Gertner passed along copies of the glowing letters she had received from prosecutors that she had opposed in court. "You couldn't say that I had been underhanded or didn't have integrity." But the Boston Herald wrote an editorial comparing her to Lorena Bobbitt, which she paraphrased with the words, "Judge Gertner will do to justice with her gavel what Lorena did to her husband with a kitchen knife." The editorial, however, "scuttled my nomination temporarily...there was the b*tch metaphor that bore no relationship to the human being that I was." In the end, though, some horse-trading on the Senate floor enabled Senator Kennedy to push through Gertner 's nomination.

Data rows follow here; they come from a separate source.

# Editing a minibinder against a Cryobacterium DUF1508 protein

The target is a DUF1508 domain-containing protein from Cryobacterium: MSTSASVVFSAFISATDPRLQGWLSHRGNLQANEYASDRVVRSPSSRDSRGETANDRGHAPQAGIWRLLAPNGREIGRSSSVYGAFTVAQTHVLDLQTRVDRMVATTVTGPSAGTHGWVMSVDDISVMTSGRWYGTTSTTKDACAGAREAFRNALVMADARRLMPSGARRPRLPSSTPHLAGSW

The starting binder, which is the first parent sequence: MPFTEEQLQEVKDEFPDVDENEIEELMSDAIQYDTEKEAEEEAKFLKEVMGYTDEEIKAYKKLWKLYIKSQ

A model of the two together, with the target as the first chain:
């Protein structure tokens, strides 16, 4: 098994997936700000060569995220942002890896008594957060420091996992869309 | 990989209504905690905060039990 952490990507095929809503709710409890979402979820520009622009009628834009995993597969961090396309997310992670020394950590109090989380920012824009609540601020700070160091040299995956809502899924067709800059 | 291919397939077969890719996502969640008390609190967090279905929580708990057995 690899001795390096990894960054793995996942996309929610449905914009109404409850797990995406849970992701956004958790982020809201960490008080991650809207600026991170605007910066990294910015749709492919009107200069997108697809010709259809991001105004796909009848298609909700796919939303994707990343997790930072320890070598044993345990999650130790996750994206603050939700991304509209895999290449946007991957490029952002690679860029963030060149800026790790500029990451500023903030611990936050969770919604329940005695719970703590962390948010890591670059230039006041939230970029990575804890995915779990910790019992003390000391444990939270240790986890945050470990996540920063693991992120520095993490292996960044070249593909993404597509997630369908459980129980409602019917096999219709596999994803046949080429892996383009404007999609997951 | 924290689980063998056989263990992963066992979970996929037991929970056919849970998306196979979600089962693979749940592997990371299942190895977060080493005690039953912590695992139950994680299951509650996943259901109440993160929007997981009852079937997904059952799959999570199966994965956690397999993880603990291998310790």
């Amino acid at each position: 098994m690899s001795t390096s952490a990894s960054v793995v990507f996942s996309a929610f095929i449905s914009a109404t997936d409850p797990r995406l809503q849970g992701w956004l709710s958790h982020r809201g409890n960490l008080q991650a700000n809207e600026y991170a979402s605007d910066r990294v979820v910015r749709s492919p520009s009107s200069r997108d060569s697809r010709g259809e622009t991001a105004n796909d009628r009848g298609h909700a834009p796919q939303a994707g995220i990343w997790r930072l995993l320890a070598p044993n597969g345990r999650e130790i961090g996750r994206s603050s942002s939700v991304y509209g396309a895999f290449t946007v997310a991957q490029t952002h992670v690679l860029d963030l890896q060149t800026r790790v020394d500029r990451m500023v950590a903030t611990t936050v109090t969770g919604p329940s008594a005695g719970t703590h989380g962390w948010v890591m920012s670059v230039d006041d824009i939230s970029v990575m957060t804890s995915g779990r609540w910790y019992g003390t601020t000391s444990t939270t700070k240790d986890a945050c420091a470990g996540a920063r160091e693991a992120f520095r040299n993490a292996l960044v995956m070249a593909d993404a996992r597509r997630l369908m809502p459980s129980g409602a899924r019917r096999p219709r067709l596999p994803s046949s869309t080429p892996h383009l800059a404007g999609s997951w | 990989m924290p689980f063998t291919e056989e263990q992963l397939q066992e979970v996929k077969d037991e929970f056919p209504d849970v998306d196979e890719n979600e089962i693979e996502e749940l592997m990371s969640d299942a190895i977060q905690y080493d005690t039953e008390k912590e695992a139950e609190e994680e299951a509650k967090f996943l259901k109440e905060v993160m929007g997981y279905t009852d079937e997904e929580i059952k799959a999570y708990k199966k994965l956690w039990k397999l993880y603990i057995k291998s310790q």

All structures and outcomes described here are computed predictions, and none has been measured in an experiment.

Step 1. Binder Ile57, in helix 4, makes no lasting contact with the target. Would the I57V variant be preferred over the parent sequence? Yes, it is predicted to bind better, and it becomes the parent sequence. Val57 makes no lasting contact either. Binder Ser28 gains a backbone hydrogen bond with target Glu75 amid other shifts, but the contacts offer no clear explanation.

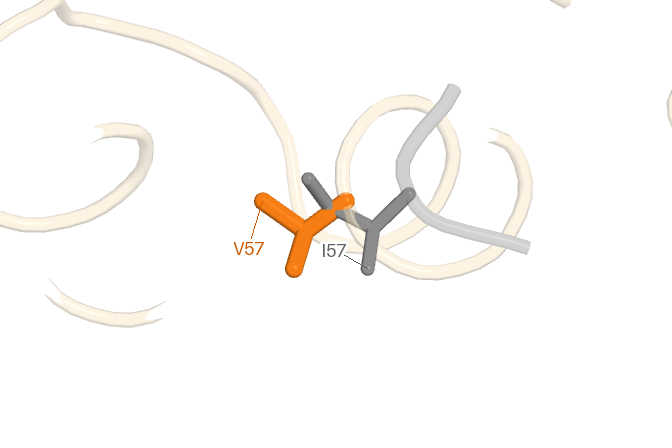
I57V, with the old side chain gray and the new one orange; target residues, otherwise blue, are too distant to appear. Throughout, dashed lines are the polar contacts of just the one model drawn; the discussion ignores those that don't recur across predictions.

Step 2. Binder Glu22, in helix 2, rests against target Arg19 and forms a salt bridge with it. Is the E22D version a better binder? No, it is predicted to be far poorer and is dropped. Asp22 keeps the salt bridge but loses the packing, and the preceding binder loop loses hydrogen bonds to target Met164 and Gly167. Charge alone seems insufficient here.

In her Comcast interview, Judge Gertner said she liked to hear cases that "made a difference." Perhaps the most prominent of these was the case brought against the Federal Bureau of Investigation(FBI) by a number of men who had been imprisoned for 20 years because the FBI had cultivated an informant who accused them of a murder they didn't commit. "The premise of the law suit was that the FBI knew that he was lying and let him testify and, in fact, shored up his testimony and kept them from uncovering all of this. It's a really horrible tale."
Judge Gertner goes on to say that the case came before her which she heard alone without a jury and involved reading "thousands and thousands of pages of documents...You have to do it, and here the witnesses were these papers, so I wrote a lengthy decision awarding damages to them under the Federal Tort Claims Act, damages that were over $100-million and that was an extraordinary case." (That decision was handed down in July, 2006, and the $101.7-million sum was a record.)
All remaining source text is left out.